Asimilando palabra a palabra, Bill quiso molestarse, pero una vez más quedó callado hasta que tuvo un argumento sólido en la lengua más que gemidos contenidos.
—No te des tanto crédito.
—Tú me lo has dado —contradijo Tom, más cerca, su boca besando su cuello.
—Sí —aceptó—, pero que yo no me ocupe de nada de la casa, o no esté tan al corriente de pagar las facturas o qué vamos a comer no significa que no haga mi aporte. Sé de memoria las vacunas de nuestros perros, también estoy pendiente de si comes o no, y aunque sea lo último que hagas no volverás a presentarte en público con una camiseta agujereada.
Esa tarde se dejaron llevar encima de la alfombra recién aspirada y Bill, más o menos tan satisfecho sensorialmente como con su epifanía de que era más que una carga, no tuvo contención en demostrar que sí estaba capacitado para complacer y ser complacido.

Bill tenía razón, fue cuando se mudaron a L.A., porque en ese entonces empezó a ladear la cabeza cuando quería besarlo o a inventar excusas inesperadas para no tener sexo.
Hizo lo que podía, sin entrar en pánico ni desesperarse: se armó de paciencia.
¿Por qué? Porque más que un ama de casa pendiente de todo y todos, Tom, así como el amor verdadero, había aprendido a esperar.

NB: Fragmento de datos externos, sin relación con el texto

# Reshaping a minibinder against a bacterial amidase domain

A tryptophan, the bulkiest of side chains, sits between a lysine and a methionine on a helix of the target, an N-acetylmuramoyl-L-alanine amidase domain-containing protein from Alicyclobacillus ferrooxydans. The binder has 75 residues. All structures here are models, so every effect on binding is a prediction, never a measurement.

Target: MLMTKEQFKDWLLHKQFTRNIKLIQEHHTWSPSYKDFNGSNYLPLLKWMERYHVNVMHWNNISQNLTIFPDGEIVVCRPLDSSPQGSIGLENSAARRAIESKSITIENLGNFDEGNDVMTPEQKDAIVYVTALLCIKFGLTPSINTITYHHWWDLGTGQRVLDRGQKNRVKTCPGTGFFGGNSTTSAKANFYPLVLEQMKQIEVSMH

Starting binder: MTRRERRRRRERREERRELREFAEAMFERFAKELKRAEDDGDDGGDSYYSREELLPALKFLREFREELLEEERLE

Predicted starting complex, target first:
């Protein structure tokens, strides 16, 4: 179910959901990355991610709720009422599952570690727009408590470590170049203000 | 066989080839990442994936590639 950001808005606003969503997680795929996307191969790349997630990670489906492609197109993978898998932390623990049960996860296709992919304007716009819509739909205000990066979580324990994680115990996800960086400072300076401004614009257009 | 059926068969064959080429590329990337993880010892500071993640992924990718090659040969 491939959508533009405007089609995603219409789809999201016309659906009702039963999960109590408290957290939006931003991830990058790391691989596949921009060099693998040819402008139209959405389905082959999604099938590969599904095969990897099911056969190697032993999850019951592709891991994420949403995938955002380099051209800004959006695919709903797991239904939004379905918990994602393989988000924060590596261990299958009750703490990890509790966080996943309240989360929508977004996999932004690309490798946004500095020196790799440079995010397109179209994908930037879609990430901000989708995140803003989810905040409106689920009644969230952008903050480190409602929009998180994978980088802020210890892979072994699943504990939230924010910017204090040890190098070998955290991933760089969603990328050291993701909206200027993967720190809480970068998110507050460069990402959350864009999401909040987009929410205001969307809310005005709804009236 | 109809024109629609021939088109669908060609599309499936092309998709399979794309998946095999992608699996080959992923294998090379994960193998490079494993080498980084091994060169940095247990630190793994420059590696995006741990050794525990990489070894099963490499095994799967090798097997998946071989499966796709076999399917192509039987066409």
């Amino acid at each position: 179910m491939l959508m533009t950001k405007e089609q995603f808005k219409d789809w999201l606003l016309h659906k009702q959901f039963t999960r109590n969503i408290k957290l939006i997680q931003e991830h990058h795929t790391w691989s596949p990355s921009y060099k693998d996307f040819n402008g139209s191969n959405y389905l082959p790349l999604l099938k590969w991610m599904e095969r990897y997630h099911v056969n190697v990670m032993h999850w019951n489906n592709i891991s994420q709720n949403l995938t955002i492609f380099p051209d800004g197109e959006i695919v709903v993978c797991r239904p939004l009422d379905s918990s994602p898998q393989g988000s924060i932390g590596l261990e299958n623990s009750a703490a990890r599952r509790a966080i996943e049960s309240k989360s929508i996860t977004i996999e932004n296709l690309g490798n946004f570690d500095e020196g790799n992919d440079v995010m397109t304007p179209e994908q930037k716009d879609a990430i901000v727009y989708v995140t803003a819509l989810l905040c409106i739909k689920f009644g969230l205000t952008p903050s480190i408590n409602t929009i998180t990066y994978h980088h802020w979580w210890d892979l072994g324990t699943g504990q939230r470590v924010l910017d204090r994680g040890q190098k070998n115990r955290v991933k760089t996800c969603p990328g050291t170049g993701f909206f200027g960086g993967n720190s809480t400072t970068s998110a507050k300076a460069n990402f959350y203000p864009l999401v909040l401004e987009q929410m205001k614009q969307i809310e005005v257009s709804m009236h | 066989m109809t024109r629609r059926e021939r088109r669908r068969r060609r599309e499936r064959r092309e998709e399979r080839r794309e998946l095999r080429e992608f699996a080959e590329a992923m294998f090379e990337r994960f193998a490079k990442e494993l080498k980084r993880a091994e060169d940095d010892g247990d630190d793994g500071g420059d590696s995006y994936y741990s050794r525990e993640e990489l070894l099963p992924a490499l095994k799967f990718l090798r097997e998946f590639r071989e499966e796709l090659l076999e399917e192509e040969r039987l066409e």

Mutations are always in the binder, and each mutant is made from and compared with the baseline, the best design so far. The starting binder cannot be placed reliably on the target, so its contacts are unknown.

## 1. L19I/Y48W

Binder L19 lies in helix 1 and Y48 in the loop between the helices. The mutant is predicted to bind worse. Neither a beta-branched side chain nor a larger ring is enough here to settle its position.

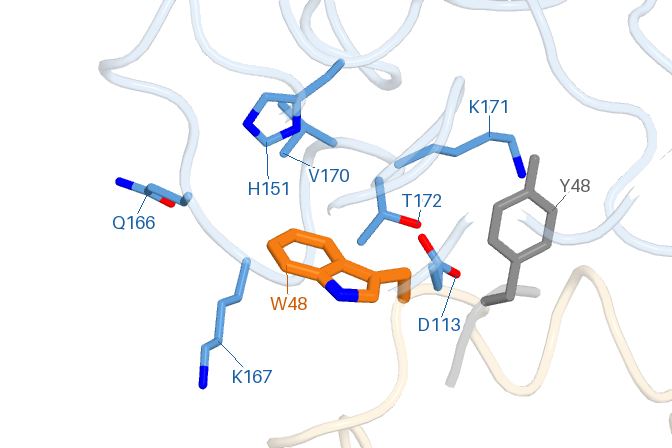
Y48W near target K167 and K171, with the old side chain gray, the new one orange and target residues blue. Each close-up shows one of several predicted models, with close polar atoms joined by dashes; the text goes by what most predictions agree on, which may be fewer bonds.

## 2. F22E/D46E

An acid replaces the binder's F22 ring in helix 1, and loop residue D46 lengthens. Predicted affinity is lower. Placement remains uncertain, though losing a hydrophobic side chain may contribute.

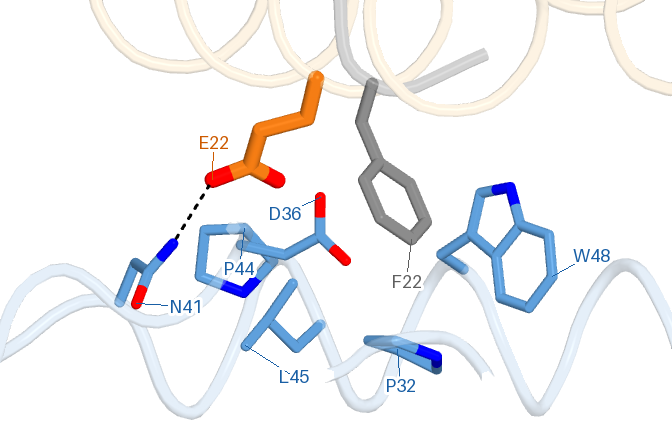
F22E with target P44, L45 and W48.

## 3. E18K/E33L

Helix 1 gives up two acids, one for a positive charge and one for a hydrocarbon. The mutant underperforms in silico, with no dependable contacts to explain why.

Estaban en Coachella, Radiohead sonaba de fondo y Bill tenía en la mano un vaso grande de cerveza mientras encendía un cigarrillo. Tom tomó una foto, escribió unas pocas palabras y la subió a la App.
—¿Me veía bien? —preguntó Bill expulsando el humo por la nariz.
—Camionero gay —dijo Tom sonriendo burlón, mostrando la foto y lo rápido que se estaba llenando de comentarios. Notando que su hermano estaba por fruncir el ceño, añadió—: Un camionero gay sexy. Muy sexy.
—Cabrón.
Quizá por la satisfacción de la buena música en vivo, sentirse anónimo entre la gente que apenas reparaba en ellos o por mera necesidad, cuando el vaso gigante de cerveza de Bill estaba por terminarse, Tom puso un mano en su hombro.
—¿Por qué?
—No sé de qué hablas.
—Bill —dijo advirtiéndole, arrancándole de las manos la cajetilla semivacía y el encendedor—. Suficiente.
Una pausa, otro sorbo de cerveza e ignorar un par de miradas.
—Me propuse demostrarme que éramos capaces de volver a ser solo hermanos. Es medio estúpido, lo sé, no me pongas esos ojos.
—¿Lo lograste? —cuestionó encendiéndose un cigarro y contemplando las volutas de humo desvanecerse en el aire.
Una nueva pausa. La banda que estaba tocando había concluido y hacían los arreglos para la siguiente. Bill le arrebató a Tom el pitillo y le dio una honda calada.
—No. La parte física me costó tanto que creo que tengo callosidades en la palma de la mano —barbulló sin ápice de humor y Tom largó una risa diminuta y socarrona—, y, ¿qué puedo decirte, Tom? Estamos casados —expuso—. Eres mi ama de casa y…
—Y tú eres mi camionero.
Un gruñido que se convirtió en una risotada fugaz, antesala a una fruncida de cejas y el humo siendo botado directamente a la cara de Tom.
—Te puedo demostrar que este camionero puede hacerte gritar como una chica, así que no te arriesgues.
Bill no obtuvo la reacción que esperaba, una oración retadora o una broma; fue una lengua pasándose por el labio perforado.

«Estamos casados». Tom inhaló, exhaló y cerró los ojos.